State Senate passes COVID relief bill to help companies, workers

Jon Chesto | Boston Globe | March 18, 2021

The state Senate passed its version of a multipronged COVID-19 relief bill on Thursday, with plans to get legislation on Governor Charlie Baker’s desk within the next week.

If signed into law, the legislation would freeze unemployment insurance rates to prevent a 60 percent increase from hitting employers, and ensure that thousands of affected small businesses would not need to pay taxes on loans from the federal Paycheck Protection Program that were forgiven last year.

The bill also includes key worker protections: guaranteed emergency paid leave of up to five days for COVID-19 reasons, including for a quarantine or to care for a family member, and tax relief for low-income workers who received unemployment benefits.

On Thursday, the Senate added an important provision: an extension of the primary state tax-filing deadline from April 15 to May 17, to keep Massachusetts in accord with the new federal deadline.

Senator Diana DiZoglio attempted to add amendments to help restaurants by extending a 15 percent rate cap on third-party delivery fees and permission to sell “cocktails to go.” The Legislature previously adopted such restaurant relief measures, temporarily the pandemic.

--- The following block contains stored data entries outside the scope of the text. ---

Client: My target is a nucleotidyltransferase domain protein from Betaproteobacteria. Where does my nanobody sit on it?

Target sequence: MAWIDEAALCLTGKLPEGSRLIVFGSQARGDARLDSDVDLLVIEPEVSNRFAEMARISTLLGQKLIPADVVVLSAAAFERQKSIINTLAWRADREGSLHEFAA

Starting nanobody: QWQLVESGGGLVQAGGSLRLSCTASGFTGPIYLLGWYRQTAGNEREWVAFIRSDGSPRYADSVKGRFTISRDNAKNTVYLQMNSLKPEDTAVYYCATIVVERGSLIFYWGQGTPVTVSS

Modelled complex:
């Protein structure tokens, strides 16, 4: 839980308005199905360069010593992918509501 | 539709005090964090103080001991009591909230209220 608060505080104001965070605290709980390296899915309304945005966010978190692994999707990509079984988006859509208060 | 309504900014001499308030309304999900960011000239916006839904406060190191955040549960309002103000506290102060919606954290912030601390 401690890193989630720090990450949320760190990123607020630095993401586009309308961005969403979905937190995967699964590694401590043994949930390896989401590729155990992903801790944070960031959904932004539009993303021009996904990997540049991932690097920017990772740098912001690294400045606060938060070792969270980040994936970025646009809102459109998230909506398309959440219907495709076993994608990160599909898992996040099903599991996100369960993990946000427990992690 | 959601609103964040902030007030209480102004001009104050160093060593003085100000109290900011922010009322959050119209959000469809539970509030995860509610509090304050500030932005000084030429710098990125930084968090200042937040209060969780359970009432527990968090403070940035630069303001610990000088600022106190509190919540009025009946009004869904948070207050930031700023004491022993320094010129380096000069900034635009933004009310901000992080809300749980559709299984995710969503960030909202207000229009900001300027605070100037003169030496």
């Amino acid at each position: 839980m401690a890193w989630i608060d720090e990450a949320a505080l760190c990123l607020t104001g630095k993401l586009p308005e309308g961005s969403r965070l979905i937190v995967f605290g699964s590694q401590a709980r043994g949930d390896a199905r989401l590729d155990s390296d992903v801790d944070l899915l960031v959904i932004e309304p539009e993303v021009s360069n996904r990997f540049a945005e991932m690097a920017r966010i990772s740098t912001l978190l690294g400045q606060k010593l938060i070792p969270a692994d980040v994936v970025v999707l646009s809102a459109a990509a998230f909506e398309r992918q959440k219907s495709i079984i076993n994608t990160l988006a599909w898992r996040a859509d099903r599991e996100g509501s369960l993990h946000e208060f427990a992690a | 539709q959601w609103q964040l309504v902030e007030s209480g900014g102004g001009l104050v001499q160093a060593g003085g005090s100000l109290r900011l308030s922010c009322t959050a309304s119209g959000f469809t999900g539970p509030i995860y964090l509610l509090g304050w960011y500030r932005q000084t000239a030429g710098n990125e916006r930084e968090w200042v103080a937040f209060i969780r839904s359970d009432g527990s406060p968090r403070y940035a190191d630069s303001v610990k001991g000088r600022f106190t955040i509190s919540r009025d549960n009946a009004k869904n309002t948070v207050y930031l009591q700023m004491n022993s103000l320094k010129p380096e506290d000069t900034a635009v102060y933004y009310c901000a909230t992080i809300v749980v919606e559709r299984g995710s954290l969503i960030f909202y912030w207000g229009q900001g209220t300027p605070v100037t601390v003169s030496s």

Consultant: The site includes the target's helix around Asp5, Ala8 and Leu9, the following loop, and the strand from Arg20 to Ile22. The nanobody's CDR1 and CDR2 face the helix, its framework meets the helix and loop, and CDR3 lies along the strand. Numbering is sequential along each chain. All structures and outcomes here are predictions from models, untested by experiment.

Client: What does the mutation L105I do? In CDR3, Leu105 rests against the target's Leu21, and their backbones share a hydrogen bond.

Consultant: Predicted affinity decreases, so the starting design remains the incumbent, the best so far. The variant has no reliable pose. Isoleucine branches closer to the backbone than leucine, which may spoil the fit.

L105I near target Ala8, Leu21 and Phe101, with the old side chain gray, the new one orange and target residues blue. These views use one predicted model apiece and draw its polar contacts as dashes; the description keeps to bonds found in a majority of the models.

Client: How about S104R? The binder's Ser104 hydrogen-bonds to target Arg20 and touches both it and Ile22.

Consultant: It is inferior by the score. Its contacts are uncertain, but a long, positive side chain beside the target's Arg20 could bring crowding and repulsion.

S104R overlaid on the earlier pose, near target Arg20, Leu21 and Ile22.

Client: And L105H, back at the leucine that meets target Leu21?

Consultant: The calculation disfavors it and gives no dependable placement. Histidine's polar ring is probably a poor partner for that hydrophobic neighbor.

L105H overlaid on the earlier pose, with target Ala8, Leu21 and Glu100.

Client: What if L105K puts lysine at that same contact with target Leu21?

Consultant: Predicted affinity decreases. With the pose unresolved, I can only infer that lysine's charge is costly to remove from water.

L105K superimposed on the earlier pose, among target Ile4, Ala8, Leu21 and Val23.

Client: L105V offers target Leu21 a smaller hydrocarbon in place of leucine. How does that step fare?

DiZoglio argued to extend the cocktails-to-go provision for two years and to make the delivery rate cap permanent, but a majority voted against her amendments.

The Senate’s COVID-19 relief bill is similar to one passed by the House of Representatives last week. Previously, both branches’ leaders reached a deal on the legislation’s broad outlines. But there are still differences to be resolved. For example, the House caps the amount of unemployment tax relief to be doled out to low-income workers at $30 million for 2020 taxes, while a spokesman said the Senate version could cost up to $126 million.

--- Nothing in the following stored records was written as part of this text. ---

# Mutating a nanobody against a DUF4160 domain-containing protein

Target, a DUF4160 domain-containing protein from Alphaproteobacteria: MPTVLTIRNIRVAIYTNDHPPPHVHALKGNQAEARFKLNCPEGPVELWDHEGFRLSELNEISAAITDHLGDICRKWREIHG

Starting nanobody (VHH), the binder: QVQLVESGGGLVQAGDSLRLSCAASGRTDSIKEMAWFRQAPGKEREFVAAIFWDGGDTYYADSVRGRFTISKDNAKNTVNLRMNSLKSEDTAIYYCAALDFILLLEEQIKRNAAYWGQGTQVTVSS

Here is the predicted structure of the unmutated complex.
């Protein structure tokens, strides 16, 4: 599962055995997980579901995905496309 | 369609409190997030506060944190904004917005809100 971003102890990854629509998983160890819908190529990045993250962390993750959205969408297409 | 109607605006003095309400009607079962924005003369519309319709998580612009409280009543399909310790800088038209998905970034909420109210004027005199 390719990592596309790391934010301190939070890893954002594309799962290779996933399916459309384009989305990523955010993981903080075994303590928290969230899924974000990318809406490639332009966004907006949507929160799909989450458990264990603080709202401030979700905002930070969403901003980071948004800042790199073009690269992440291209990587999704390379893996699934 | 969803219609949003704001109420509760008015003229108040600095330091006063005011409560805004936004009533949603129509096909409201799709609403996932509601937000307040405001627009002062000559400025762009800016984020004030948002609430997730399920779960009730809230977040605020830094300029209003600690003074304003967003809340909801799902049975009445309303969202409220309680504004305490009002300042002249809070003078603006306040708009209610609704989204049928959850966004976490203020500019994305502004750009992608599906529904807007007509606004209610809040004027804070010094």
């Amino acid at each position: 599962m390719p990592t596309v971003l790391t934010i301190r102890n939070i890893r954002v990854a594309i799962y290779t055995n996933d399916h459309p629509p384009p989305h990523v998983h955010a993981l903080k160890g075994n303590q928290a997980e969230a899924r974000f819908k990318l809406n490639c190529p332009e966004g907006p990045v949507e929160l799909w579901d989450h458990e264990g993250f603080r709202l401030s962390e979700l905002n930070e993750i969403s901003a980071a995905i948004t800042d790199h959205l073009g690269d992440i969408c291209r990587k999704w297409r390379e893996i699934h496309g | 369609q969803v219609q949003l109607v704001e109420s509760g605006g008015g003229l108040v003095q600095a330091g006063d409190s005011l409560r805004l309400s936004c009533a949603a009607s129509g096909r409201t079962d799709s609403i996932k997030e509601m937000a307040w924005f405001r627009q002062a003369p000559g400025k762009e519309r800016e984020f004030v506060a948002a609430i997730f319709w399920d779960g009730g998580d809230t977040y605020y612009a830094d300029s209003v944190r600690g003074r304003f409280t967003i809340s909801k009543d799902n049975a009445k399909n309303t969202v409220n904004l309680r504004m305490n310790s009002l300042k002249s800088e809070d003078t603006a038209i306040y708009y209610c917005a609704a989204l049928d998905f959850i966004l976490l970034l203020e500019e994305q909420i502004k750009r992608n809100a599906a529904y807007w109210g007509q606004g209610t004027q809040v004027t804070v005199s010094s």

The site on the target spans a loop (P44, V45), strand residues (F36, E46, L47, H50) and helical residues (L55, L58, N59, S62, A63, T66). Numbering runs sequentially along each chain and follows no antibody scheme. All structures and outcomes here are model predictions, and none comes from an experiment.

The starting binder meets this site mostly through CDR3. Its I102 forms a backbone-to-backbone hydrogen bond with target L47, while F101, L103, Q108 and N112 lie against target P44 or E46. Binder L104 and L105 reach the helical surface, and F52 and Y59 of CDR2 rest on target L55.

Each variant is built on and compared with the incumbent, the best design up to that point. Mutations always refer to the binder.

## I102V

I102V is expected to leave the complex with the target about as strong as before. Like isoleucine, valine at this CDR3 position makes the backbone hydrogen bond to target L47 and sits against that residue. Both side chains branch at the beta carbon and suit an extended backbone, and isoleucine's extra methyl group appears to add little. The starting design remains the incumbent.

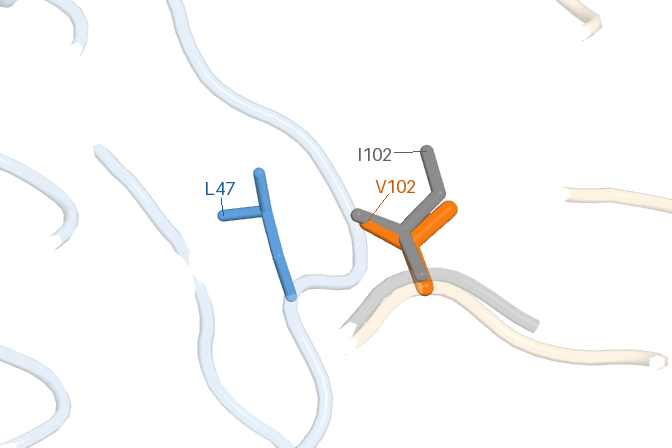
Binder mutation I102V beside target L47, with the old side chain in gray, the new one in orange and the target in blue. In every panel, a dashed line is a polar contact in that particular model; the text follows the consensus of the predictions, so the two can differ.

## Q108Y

Senate President Karen Spilka said she is optimistic the differences could be ironed out quickly, and that Baker would get the bill by the end of next week. The Department of Unemployment Assistance typically sends out bills for unemployment insurance premiums by the end of March.

The state’s new paid medical leave program, which took effect Jan. 1, doesn’t cover a worker’s first week off the job. Spilka said it was crucial to create an “emergency leave” program to address that gap for people affected by COVID-19. The bill sets aside $75 million for COVID-19 leave, to be paid for with either federal relief money or state funds, or a mix, she said.

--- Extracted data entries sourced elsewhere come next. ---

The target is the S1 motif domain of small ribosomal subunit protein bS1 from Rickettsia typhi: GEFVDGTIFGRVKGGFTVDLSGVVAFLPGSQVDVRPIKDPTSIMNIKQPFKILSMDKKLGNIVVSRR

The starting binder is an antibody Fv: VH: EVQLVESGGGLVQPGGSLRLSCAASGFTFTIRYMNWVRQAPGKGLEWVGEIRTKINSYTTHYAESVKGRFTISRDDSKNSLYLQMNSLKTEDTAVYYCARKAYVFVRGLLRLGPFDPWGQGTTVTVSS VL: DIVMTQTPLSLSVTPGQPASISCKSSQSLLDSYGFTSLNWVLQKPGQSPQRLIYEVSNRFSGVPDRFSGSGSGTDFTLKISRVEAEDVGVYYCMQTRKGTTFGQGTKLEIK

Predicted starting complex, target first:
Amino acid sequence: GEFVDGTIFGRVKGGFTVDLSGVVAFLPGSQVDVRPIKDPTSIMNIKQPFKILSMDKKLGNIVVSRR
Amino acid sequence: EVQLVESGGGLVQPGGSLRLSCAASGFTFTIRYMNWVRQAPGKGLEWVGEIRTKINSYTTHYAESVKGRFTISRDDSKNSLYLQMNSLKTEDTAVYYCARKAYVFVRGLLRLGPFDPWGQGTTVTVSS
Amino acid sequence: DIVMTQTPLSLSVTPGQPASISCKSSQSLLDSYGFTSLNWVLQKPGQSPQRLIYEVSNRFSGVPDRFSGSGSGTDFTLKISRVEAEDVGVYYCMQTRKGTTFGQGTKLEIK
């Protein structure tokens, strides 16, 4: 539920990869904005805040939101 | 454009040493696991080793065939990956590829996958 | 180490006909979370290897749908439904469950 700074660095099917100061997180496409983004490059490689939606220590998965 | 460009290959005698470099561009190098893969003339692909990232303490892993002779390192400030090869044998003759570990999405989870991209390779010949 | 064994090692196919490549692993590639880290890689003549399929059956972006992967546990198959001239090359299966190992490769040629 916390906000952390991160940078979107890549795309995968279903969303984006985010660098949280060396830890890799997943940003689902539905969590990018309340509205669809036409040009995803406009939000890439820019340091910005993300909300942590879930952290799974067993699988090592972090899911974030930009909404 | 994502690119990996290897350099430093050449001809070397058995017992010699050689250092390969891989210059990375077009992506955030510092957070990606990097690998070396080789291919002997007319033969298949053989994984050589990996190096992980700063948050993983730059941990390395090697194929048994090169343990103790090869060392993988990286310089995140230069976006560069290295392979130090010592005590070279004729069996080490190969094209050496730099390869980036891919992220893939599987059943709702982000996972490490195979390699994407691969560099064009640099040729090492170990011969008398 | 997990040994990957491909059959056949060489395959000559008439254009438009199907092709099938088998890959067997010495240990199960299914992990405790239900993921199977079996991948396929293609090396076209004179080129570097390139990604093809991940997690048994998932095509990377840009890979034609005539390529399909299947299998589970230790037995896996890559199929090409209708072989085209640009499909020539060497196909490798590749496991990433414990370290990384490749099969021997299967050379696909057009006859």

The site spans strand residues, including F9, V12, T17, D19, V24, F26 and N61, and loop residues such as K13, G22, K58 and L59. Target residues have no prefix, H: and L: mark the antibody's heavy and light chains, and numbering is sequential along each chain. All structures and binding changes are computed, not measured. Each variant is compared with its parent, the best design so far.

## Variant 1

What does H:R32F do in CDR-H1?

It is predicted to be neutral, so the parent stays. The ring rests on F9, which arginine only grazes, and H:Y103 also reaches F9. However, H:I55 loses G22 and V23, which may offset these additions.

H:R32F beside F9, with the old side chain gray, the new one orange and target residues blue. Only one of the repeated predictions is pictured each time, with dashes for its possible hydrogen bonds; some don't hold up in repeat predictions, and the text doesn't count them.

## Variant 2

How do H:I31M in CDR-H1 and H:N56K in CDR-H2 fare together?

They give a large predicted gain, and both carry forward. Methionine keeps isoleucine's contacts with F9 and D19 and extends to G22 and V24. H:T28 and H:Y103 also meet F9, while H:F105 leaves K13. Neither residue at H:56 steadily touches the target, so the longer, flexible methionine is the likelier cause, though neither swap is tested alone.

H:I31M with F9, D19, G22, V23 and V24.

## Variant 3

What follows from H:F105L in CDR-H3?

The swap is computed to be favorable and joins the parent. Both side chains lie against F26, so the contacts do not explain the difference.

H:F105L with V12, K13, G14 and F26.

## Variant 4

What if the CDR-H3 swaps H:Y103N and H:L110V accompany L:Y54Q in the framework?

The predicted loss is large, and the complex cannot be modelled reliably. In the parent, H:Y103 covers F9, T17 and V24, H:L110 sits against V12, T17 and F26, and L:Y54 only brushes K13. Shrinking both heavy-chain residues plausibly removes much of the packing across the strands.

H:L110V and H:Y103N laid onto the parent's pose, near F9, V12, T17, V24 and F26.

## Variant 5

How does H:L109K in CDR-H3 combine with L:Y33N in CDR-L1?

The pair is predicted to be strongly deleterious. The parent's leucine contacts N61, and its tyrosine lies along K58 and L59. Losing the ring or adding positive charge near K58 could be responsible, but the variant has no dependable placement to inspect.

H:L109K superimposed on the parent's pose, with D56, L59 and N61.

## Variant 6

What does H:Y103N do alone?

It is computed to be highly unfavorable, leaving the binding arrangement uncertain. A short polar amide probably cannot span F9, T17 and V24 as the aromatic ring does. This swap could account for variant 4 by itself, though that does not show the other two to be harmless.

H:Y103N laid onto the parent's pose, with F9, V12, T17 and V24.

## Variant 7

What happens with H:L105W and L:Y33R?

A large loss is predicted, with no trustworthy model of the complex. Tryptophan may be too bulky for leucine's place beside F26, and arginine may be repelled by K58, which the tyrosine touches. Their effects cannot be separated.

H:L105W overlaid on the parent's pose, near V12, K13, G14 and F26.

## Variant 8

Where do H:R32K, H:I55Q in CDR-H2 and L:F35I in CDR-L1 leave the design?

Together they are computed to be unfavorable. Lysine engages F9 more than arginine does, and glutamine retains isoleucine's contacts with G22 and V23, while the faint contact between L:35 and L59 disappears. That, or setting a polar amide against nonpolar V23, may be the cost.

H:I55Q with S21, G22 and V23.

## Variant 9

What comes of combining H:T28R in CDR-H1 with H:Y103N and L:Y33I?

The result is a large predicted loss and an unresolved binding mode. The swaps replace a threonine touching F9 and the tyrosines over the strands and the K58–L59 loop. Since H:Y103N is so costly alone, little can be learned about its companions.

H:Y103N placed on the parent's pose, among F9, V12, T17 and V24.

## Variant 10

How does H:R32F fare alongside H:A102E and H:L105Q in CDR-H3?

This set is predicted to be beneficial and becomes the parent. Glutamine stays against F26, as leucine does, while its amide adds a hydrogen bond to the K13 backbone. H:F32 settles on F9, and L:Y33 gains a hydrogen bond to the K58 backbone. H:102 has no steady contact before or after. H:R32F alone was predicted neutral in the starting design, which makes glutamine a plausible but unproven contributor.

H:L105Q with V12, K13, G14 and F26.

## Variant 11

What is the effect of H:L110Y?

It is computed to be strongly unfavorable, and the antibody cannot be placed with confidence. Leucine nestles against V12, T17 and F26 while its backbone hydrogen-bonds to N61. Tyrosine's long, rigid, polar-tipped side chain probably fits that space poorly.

“We needed to figure out a way to give emergency paid sick leave to employees, especially our front-line workers, our essential workers,” Spilka said. “Just like they have helped us out in the last year, we should be helping them out.”

Senator Eric Lesser has been pushing for PPP tax relief. Congress has already decided that loans-turned-to-grants would not be subject to federal taxes. Because of a quirk in state law, that policy carries through on the state side for businesses set up as corporations for tax purposes, but not for those that are set up as “pass-through entities” in which profits are taxed on the individual owners’ personal returns. Lesser was glad to see the PPP issue addressed in a broader bill.

“The combination really does make this aid package unique among states in the country,” Lesser said. “We need to help our small businesses, but we also need to help the lower-wage workers who, by far, have been hardest hit from the COVID layoffs.”

Business groups didn’t seem worried that the differences between the House and Senate would derail the bill, or prevent it from becoming law in time to avoid a huge unemployment insurance increase in the next two weeks.

“Both the House and the Senate have recognized how important this bill is to businesses and workers, and I’m sure they will get it done,” said Carolyn Ryan, a senior vice president at the Greater Boston Chamber of Commerce.

Jon Hurst, head of the Retailers Association of Massachusetts, said he welcomed the unemployment insurance rate relief. But he worries that employers will still be on the hook for replenishing the state’s unemployment fund. The bill authorizes the state government to borrow as much as $7 billion for this purpose, but those bonds would eventually be paid back with assessments on employers.

“This doesn’t close the books on UI,” Hurst said. “We still have a tremendous UI problem that is not of the employer community’s doing. That debt needs to be covered.”